# Listed entries
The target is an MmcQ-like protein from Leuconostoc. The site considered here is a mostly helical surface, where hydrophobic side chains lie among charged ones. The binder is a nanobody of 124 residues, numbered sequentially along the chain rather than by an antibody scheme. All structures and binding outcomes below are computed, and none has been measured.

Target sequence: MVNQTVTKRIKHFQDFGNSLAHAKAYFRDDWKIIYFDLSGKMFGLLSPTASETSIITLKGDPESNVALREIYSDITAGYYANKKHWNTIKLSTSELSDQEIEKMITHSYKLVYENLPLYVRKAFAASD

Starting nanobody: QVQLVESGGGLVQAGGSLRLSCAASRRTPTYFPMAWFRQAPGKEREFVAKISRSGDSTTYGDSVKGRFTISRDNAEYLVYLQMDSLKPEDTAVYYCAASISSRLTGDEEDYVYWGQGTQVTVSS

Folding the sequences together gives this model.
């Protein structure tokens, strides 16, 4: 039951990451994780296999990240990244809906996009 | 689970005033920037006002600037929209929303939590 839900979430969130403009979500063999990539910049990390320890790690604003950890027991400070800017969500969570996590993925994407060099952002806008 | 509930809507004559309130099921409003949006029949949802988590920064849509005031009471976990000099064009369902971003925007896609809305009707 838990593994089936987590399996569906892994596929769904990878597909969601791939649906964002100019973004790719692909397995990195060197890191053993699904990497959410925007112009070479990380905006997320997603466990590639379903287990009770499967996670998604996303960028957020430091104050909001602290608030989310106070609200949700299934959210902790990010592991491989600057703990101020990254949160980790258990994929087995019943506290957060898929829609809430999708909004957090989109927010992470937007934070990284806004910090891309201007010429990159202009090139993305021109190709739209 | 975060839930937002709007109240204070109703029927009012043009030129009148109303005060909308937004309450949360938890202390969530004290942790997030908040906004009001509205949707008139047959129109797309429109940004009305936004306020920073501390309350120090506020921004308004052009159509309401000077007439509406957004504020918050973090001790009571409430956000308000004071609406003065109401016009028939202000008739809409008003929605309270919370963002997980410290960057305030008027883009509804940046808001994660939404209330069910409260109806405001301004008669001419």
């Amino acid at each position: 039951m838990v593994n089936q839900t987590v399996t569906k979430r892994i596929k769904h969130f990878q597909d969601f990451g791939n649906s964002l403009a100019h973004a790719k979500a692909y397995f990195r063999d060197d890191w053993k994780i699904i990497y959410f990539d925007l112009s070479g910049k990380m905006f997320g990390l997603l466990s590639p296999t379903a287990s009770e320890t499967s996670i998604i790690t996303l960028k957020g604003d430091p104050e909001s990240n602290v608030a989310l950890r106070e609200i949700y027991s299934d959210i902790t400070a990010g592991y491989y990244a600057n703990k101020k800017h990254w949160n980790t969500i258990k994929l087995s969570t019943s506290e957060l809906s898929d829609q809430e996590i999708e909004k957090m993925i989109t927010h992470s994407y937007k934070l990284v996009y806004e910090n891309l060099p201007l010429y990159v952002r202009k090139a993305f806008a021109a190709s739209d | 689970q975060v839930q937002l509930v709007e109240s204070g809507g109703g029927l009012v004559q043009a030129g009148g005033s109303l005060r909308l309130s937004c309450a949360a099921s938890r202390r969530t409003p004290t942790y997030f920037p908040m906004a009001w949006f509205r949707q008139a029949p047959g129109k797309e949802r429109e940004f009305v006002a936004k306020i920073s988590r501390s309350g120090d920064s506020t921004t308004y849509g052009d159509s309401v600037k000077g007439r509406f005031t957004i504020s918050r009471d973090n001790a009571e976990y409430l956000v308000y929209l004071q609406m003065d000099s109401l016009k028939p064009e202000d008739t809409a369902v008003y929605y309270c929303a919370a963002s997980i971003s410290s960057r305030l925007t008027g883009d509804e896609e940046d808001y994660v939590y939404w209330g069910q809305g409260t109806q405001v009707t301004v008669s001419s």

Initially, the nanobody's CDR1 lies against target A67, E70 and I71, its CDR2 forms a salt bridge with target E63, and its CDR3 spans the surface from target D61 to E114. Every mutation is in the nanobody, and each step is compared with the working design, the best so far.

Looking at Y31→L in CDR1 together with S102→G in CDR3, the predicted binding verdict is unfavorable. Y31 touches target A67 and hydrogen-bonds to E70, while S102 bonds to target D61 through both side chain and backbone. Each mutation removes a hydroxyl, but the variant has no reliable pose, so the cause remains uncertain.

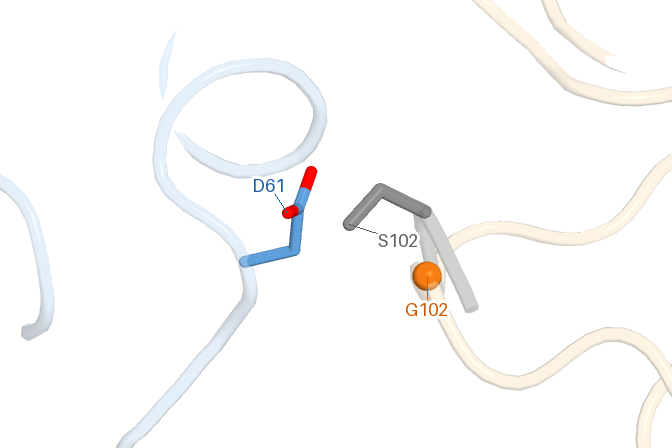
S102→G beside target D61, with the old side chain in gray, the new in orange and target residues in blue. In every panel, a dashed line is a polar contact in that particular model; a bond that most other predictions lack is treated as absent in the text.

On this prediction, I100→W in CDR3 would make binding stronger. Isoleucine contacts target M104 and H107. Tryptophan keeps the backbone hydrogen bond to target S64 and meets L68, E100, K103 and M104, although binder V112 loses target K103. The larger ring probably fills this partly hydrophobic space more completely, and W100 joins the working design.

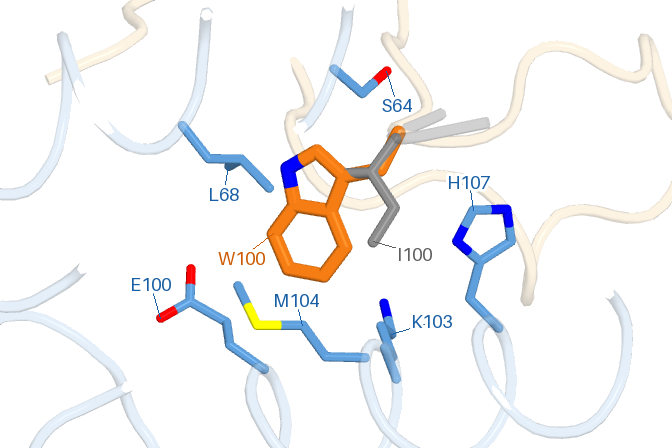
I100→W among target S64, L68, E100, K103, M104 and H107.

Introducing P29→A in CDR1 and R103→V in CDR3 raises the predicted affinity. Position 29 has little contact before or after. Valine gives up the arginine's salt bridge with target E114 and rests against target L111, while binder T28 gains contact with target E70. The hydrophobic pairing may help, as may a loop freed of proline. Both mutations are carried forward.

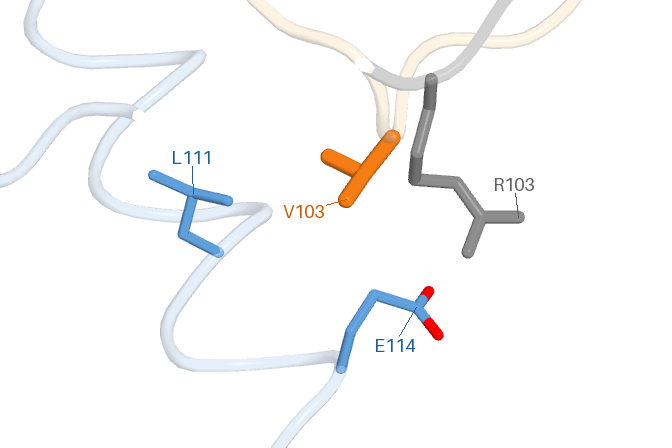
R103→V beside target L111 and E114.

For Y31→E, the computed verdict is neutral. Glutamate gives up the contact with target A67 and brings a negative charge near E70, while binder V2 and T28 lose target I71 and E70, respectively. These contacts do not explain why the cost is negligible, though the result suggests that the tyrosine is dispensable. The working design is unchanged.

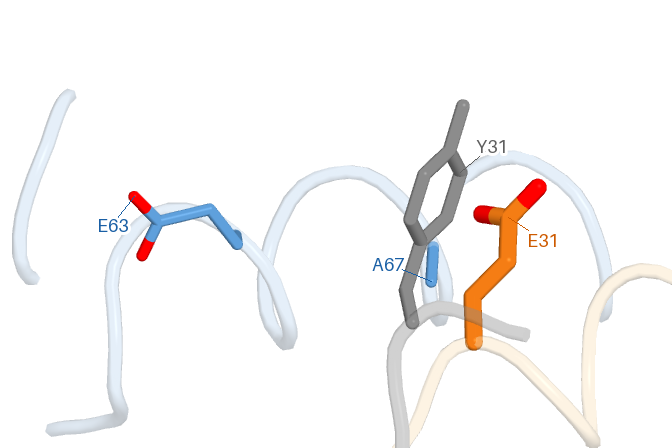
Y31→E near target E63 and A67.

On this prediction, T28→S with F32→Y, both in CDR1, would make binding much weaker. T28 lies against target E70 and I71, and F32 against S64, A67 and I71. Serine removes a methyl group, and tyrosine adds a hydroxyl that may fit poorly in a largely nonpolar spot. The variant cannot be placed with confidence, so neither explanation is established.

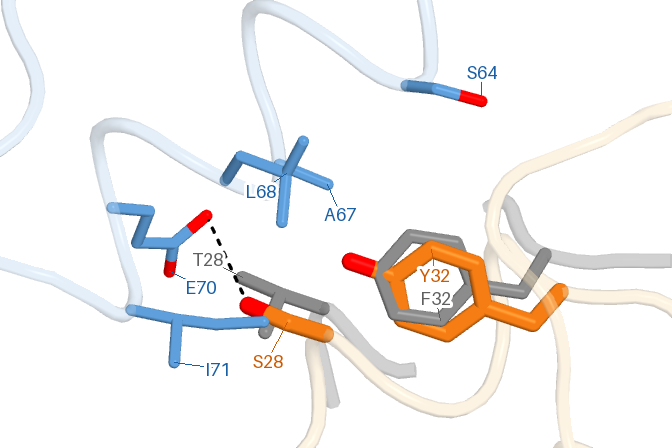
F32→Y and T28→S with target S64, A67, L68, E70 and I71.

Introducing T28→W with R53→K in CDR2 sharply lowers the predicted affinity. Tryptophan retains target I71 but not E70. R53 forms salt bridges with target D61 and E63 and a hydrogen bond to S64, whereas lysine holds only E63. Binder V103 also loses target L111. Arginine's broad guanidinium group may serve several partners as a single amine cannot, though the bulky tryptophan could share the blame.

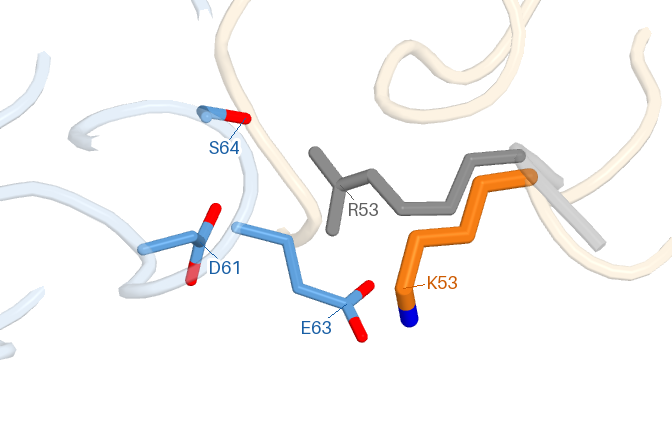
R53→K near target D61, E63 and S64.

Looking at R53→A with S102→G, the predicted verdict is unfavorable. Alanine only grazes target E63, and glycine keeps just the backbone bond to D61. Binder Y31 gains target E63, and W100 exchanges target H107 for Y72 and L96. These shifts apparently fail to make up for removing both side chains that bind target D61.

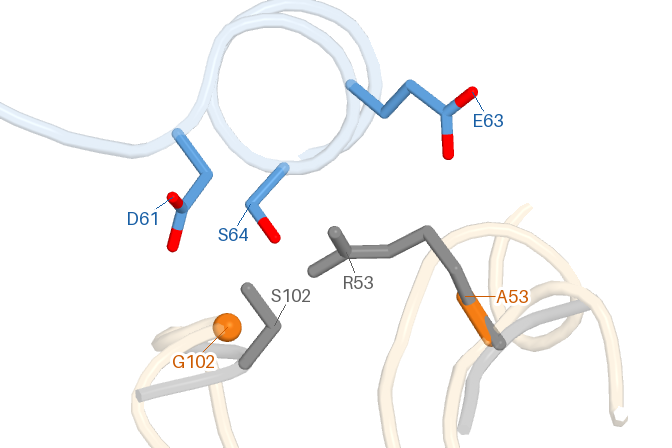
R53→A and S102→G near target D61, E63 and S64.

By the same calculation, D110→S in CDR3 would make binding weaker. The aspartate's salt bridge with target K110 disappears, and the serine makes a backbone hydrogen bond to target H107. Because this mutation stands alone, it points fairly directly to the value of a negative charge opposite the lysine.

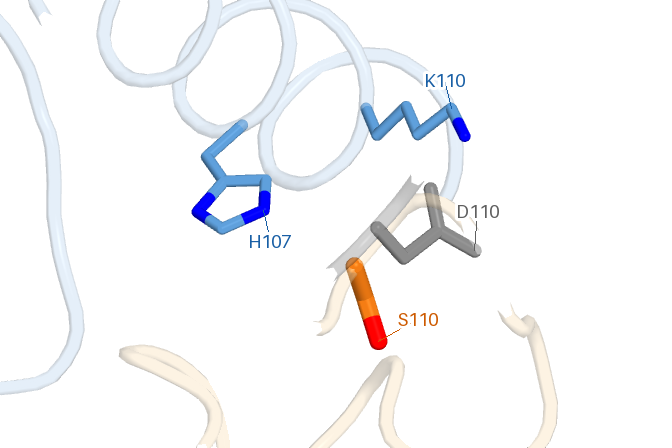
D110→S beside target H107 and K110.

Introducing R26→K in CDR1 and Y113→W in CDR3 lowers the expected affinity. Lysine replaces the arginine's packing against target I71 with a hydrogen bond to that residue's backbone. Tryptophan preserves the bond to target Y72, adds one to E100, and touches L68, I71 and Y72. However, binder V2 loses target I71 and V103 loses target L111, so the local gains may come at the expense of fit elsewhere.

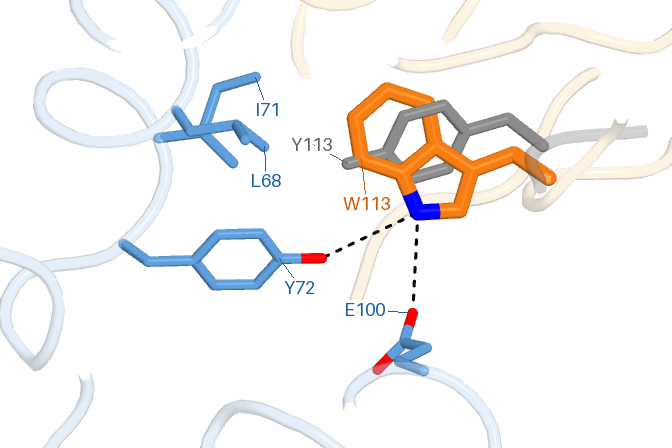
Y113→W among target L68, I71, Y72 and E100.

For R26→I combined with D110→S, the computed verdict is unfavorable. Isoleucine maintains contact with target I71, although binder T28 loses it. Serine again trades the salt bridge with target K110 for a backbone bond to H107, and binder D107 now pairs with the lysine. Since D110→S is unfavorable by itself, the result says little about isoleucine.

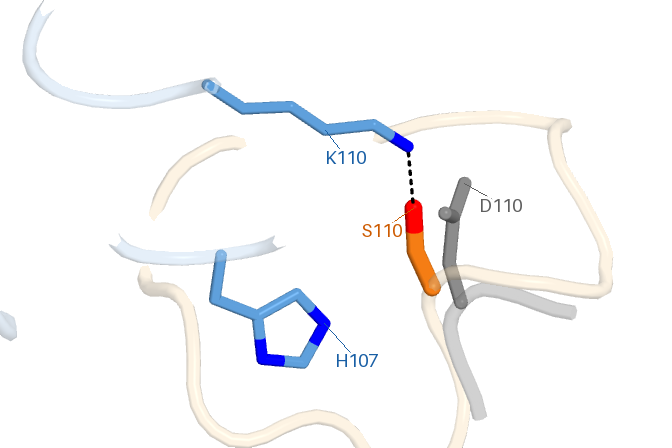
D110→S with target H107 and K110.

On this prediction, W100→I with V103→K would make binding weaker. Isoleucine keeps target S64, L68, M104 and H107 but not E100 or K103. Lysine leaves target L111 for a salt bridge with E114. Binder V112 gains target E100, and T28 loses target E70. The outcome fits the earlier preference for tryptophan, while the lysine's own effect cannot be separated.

# Your assignment
Once you have counted the lines above that hold the word "hydroxyl", report only that total.

# Output below
2